Прапор на эту ругань всегда обижался, толкуя, что, мол, не все же такие богатые, что могут позволить себе выбрасывать ценные вещи, которые еще пригодятся в хозяйстве.

И, в конце концов, оказывался прав, найдя в куче разного хлама необходимую запчасть, подходящую для ремонта соседского электрохозяйства. Вероятно, поэтому окружающие его терпели, несмотря на причиняемую тесноту и неудобства. Хотя регулярно просыпались в выходные часиков этак в семь утра, кроя Прапора всеми падежами, когда тот начинал стучать чем-то железным в своей мастерской в гараже.

Как уже читатель понял, Прапор был оформлен в «космическом» СНТ электриком официально. Но деньги за оказываемые услуги шли не в кассу товарищества, а в его карман. В общем, это был обычный типаж советского времени – завистливый, вороватый и жадный. И больше всего его снедала зависть к обеспеченным или в чем-то преуспевшим соседям. Эта зависть и подтолкнула его рассказать ту самую историю Доктору, как у него Прораб «умыкнул» с участка старый сруб. На этот сруб Прапор заглядывался все прошедшие годы, пока участок стоял непроданный, и представлял, как аккуратно разобрав его по бревнышку (а это он, будучи деревенским жителем, смог бы сделать в одиночку), поставил бы его на свой участок вместо старого подгнившего дома. Того самого, что много лет назад ему «задешево» сколотил Прораб за оказанные услуги по электромонтажным работам «под ключ» да еще с подключением дополнительной мощности в виде лишних киловатт. Которые были в товариществе в большом дефиците.

Ну, а когда прорабская халтура стала вылезать, как говорится изо всех щелей, перестраивать дом с «гнильцой» было уже поздно. С тех пор и грыз Прапора в груди злобный червячок, напоминая о том, какого дурака он свалял, связавшись с этим прохиндеем. А узнав, что тот «скоммунячил» (как говорили в советское время) докторский сруб и «толкнул его налево» за немалые деньги, он просто Прораба – своего давнишнего соседа возненавидел в душе, хотя и продолжал с ним «по-соседски» дружить.

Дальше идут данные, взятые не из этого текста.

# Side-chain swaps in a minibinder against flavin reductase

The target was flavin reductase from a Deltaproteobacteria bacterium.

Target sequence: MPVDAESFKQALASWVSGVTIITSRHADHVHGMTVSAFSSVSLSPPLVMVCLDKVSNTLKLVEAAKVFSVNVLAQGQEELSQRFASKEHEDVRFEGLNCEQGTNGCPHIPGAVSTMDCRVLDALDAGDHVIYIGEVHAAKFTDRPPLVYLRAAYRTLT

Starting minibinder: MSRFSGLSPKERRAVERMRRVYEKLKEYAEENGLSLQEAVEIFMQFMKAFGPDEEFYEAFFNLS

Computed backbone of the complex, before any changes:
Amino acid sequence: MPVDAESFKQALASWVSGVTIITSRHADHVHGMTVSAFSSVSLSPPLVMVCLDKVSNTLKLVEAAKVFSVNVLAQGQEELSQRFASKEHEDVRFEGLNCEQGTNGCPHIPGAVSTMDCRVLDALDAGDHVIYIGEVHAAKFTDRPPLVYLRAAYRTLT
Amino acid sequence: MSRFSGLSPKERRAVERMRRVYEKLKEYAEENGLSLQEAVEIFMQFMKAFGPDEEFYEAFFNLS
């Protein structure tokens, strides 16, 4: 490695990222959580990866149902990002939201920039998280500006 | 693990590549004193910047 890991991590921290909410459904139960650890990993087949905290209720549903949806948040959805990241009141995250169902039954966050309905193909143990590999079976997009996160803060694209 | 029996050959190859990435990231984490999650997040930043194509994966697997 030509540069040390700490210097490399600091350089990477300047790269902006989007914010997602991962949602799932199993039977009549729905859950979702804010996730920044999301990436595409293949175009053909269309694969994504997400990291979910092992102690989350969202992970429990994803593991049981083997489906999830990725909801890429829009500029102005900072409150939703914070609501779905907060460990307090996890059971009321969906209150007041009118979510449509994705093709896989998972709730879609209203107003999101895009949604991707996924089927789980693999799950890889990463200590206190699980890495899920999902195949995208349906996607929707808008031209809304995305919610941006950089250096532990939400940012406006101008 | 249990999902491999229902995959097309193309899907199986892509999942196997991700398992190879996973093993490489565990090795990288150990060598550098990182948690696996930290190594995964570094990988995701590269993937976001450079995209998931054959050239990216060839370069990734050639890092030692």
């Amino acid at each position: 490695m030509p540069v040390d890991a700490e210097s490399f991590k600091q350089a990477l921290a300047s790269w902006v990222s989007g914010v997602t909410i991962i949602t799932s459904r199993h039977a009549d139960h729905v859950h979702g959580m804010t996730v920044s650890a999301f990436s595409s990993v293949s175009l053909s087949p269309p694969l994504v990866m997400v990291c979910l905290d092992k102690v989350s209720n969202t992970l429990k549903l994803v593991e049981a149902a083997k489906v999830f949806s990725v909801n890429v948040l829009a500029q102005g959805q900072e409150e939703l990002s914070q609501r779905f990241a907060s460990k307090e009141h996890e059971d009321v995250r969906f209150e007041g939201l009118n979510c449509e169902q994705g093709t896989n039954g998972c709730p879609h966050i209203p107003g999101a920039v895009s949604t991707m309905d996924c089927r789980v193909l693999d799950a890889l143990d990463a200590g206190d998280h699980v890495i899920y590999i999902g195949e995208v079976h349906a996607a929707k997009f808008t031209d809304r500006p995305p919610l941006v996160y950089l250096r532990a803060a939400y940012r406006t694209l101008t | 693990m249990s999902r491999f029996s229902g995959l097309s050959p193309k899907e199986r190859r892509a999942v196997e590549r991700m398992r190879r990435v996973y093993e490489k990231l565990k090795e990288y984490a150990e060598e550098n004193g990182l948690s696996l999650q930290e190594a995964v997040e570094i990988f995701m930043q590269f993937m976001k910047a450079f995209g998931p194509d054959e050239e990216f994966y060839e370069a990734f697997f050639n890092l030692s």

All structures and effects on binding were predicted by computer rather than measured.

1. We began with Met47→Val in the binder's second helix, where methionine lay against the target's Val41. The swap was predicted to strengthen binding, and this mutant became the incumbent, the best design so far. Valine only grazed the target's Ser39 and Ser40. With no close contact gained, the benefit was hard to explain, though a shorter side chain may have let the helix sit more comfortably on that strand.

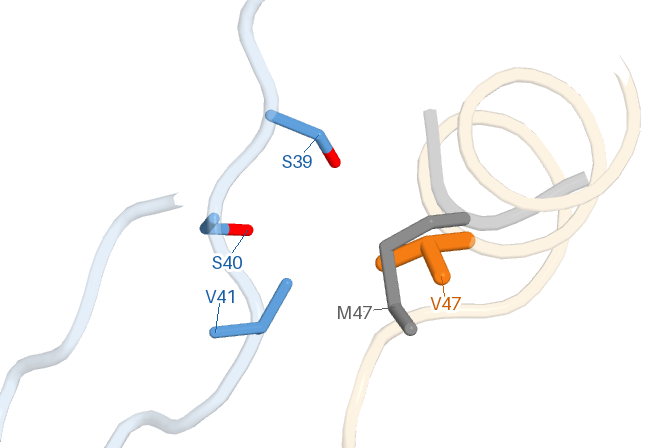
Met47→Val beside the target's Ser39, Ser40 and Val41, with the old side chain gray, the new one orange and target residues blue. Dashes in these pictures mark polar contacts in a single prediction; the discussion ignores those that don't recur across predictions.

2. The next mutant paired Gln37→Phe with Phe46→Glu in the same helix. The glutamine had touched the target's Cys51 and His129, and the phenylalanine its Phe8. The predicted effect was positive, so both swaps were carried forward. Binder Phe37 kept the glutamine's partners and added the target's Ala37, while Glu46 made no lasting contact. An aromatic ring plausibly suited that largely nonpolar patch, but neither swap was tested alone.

Странная это была «дружба»: за целый день они могли и поругаться, и помириться несколько раз, иногда даже забыв о том, с чего все началось. Но одно было совершенно точно: все склоки начинались обычно с испорченного утром настроения Прапора после общения со своей сварливой женой, которая была к тому же еще немного не совсем в своем уме.